Technology experts are warning that the ongoing government shutdown could impact the federal IT workforce, who may choose to leave government service for a private sector job that offers reliable and higher pay.
Shutdowns trigger furloughs and delay pay across federal agencies. While certain IT and cybersecurity personnel continue working to keep essential systems running, they are working without immediate pay – a situation that places many federal employees under financial strain.
“We know that stability is an important element for retaining employees in any sector. The stress of not receiving a paycheck on time due to the shutdown, on top of dealing with other workforce cuts this year, hurts morale and makes it challenging for federal workers to do their jobs,” Partnership for Public Service Vice President of Government Affairs Jenny Mattingley told MeriTalk.
“Shutdowns and continuing resolutions also stifle technology investments.

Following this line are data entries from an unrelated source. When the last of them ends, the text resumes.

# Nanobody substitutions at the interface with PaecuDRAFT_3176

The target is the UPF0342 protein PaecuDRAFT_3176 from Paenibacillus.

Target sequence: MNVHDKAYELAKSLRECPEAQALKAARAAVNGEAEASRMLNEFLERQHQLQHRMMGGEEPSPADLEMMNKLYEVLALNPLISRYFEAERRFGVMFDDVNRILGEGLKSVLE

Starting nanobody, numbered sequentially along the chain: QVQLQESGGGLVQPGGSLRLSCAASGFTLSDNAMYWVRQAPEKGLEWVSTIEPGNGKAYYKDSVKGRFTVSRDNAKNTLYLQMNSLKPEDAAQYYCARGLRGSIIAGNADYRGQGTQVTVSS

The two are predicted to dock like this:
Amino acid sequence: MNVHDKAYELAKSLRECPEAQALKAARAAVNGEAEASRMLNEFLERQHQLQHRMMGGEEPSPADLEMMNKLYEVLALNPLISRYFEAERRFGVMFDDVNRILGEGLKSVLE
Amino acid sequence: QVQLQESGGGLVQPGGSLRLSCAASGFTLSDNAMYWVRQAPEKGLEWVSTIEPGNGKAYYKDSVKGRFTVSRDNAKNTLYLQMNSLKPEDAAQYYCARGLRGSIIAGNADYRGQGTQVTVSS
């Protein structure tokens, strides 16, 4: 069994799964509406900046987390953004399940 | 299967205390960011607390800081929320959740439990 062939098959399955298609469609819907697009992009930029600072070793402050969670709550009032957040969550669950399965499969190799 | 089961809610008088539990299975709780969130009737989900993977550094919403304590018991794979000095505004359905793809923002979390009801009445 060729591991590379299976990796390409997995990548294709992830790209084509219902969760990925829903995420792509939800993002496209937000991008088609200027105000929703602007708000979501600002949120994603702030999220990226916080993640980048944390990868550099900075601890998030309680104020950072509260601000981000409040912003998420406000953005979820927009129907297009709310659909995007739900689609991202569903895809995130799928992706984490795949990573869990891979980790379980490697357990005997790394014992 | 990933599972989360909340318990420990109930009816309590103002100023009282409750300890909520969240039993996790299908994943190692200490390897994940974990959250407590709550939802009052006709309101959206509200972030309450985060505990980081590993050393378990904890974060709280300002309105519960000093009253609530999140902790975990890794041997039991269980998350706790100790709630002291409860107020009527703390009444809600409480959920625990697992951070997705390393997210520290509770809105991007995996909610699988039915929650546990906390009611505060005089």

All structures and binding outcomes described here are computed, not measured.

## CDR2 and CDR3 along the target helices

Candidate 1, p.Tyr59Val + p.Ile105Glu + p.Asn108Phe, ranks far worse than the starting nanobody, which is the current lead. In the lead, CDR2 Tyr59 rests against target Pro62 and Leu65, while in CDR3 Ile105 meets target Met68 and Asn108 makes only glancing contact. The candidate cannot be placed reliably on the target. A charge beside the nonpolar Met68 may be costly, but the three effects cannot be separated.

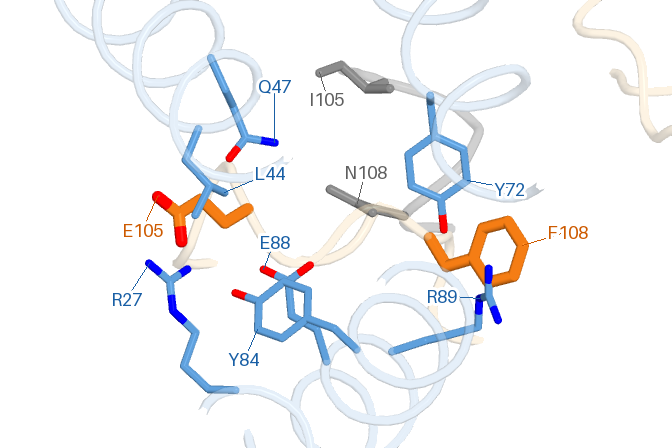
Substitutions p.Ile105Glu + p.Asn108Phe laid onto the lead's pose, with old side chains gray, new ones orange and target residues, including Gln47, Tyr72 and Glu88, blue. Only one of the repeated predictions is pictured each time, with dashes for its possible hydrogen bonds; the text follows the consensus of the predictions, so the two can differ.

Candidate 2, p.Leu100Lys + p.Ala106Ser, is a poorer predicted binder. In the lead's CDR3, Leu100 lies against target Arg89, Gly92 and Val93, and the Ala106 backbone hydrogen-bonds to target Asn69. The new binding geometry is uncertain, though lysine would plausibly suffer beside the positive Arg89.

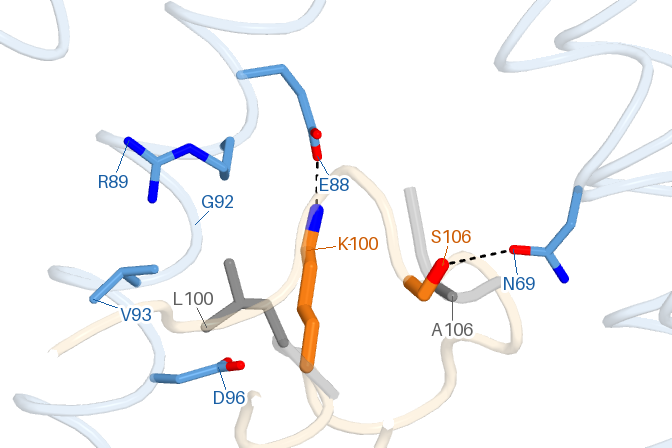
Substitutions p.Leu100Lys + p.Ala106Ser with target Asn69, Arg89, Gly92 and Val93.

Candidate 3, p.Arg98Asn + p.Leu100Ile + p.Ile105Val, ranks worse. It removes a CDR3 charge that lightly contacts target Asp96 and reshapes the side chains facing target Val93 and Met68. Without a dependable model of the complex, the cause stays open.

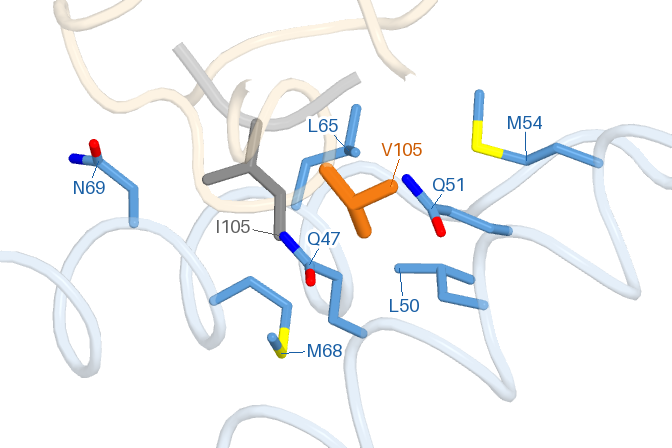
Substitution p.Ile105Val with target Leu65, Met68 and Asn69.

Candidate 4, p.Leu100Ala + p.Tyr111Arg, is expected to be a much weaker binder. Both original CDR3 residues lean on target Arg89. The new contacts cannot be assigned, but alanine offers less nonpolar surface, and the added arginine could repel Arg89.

All of this compounds to create an environment that isn’t conducive to recruiting and retaining tech talent,” Mattingley added.
Notably, back pay for furloughed federal employees is now in limbo after a draft memo from the White House Office of Management and Budget (OMB) argued workers are not guaranteed back pay after the government reopens.
Federal employees, especially in the technology field, also do not make as much as they could in the private sector. According to the Federal Salary Council, federal employees, on average, earned 24.7 percent less in 2024 than their counterparts in the private sector.
John Binks, the senior director of business development for the federal civilian sector at Titan Technologies, underscored that shutdowns weaken employee morale. Binks has over 20 years of federal experience, including at the Federal Emergency Management Agency (FEMA), where he directed significant IT operations.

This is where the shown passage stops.